### Work to be completed
Please write out exactly the lines of the data below from the line holding "User: The target" through the line holding "16, 4: 059992409950941890025996391009899309962070982390", and leave out the rest.

* * * *

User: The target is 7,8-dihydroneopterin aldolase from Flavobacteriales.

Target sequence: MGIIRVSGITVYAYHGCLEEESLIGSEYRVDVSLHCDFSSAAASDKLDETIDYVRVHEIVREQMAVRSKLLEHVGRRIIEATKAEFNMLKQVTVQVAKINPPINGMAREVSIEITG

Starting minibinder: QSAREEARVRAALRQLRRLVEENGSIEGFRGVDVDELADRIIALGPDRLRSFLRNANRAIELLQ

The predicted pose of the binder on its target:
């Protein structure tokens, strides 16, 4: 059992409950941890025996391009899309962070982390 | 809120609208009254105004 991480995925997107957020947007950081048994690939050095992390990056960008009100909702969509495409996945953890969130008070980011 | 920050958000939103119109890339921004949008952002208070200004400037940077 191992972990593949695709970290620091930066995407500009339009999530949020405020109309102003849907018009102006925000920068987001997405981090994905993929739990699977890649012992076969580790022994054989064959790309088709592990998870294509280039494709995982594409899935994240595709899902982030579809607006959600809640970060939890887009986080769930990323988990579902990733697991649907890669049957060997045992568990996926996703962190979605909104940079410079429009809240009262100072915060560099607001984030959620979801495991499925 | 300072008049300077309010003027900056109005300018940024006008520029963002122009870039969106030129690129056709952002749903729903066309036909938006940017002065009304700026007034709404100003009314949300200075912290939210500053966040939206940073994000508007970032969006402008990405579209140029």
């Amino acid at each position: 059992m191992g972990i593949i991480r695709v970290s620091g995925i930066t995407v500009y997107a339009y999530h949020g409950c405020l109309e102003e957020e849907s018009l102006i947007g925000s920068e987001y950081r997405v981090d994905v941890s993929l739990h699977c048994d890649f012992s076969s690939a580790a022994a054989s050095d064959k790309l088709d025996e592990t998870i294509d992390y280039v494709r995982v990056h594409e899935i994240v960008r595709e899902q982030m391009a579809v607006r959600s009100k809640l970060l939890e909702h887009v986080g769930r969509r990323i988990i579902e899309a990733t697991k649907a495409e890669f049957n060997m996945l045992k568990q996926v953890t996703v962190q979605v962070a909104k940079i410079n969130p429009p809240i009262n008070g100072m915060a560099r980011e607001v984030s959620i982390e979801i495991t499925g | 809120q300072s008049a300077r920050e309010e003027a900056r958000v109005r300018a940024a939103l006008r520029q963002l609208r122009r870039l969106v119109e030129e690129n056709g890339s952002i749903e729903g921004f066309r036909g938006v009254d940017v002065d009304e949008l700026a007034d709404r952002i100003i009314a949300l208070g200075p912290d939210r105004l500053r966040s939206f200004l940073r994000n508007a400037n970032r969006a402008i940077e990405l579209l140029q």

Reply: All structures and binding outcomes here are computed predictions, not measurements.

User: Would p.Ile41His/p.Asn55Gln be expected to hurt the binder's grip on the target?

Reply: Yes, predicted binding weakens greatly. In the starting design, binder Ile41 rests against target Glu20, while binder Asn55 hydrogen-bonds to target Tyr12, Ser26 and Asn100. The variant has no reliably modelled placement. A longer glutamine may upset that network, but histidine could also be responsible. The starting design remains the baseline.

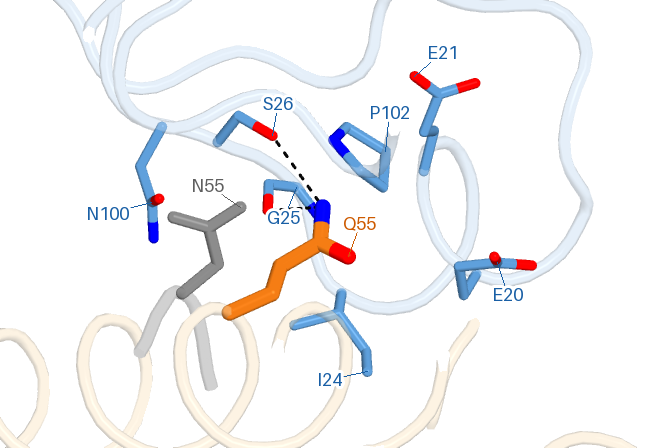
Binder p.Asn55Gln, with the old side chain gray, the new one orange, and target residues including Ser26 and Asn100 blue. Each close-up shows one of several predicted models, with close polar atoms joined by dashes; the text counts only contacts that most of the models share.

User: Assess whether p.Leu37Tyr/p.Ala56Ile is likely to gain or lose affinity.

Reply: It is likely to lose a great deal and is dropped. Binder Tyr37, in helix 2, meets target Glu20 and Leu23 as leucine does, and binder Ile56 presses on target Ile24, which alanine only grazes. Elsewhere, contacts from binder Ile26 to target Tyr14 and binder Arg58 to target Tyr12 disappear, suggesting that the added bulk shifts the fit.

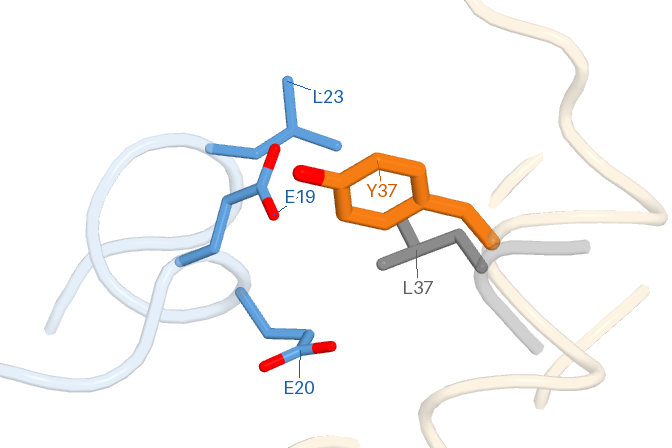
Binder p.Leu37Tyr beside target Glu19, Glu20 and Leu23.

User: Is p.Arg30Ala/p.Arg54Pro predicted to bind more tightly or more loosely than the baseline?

* * * *

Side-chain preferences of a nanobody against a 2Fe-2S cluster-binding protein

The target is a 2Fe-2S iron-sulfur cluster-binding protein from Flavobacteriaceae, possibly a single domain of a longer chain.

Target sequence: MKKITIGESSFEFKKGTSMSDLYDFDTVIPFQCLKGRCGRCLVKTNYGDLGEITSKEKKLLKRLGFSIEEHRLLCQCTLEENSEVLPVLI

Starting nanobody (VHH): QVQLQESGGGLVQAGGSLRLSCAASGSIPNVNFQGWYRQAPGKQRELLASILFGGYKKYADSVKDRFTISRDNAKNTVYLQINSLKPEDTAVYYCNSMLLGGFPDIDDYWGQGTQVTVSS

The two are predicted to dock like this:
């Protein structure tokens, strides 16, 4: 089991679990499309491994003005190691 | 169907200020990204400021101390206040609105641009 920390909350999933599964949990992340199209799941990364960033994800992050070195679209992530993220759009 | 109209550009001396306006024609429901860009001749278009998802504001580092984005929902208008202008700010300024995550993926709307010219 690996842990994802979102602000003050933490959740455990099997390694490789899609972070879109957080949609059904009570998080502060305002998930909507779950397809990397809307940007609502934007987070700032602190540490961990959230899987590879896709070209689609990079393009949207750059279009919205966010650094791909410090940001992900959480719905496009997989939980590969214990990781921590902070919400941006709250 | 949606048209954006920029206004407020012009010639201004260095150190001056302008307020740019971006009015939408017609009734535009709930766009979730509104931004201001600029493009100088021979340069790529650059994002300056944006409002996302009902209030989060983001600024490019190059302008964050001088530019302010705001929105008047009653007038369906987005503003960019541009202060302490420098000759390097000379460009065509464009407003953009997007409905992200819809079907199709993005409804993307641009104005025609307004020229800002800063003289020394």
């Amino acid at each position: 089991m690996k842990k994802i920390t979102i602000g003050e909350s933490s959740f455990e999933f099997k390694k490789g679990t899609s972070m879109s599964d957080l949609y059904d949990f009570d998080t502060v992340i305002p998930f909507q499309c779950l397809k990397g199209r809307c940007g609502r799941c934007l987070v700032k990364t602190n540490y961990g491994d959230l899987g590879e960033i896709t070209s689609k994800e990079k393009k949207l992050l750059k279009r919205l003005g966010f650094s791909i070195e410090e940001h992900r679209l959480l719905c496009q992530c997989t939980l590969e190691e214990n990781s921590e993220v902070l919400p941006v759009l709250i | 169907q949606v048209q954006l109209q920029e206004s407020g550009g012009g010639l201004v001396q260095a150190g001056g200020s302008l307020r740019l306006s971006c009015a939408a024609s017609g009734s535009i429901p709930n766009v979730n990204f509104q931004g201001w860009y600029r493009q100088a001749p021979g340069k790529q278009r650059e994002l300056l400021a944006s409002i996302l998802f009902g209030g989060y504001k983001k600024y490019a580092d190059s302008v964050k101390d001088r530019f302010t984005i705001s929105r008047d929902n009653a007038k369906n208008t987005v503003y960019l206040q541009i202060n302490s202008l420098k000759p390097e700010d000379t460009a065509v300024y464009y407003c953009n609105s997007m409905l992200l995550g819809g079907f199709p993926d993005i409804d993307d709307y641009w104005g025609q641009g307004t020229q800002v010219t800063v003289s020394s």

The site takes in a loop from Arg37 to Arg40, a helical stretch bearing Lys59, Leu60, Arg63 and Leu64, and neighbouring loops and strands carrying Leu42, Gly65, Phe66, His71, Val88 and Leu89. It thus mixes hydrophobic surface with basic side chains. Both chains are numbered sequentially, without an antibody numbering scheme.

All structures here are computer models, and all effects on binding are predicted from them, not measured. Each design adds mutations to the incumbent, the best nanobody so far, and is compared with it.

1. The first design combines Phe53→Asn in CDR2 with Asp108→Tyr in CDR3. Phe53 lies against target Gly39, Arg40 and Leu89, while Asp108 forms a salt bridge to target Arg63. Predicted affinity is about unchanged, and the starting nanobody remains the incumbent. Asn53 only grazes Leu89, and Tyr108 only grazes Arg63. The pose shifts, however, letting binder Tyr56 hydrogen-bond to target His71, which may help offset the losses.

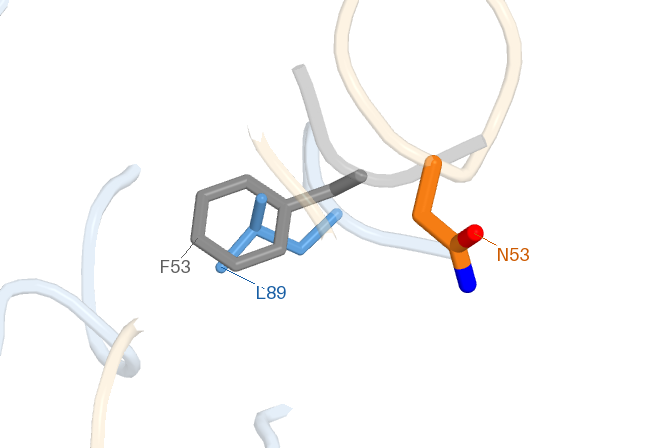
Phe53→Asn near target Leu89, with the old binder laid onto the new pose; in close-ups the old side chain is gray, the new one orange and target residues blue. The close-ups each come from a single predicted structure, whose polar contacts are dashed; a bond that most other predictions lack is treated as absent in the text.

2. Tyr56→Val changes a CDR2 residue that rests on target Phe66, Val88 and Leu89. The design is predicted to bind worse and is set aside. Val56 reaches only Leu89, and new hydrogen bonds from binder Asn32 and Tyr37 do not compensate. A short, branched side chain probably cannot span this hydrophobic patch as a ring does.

* * * *

### Exercise solution
User: The target is 7,8-dihydroneopterin aldolase from Flavobacteriales.

Target sequence: MGIIRVSGITVYAYHGCLEEESLIGSEYRVDVSLHCDFSSAAASDKLDETIDYVRVHEIVREQMAVRSKLLEHVGRRIIEATKAEFNMLKQVTVQVAKINPPINGMAREVSIEITG

Starting minibinder: QSAREEARVRAALRQLRRLVEENGSIEGFRGVDVDELADRIIALGPDRLRSFLRNANRAIELLQ

The predicted pose of the binder on its target:
């Protein structure tokens, strides 16, 4: 059992409950941890025996391009899309962070982390 | 809120609208009254105004 991480995925997107957020947007950081048994690939050095992390990056960008009100909702969509495409996945953890969130008070980011 | 920050958000939103119109890339921004949008952002208070200004400037940077 191992972990593949695709970290620091930066995407500009339009999530949020405020109309102003849907018009102006925000920068987001997405981090994905993929739990699977890649012992076969580790022994054989064959790309088709592990998870294509280039494709995982594409899935994240595709899902982030579809607006959600809640970060939890887009986080769930990323988990579902990733697991649907890669049957060997045992568990996926996703962190979605909104940079410079429009809240009262100072915060560099607001984030959620979801495991499925 | 300072008049300077309010003027900056109005300018940024006008520029963002122009870039969106030129690129056709952002749903729903066309036909938006940017002065009304700026007034709404100003009314949300200075912290939210500053966040939206940073994000508007970032969006402008990405579209140029």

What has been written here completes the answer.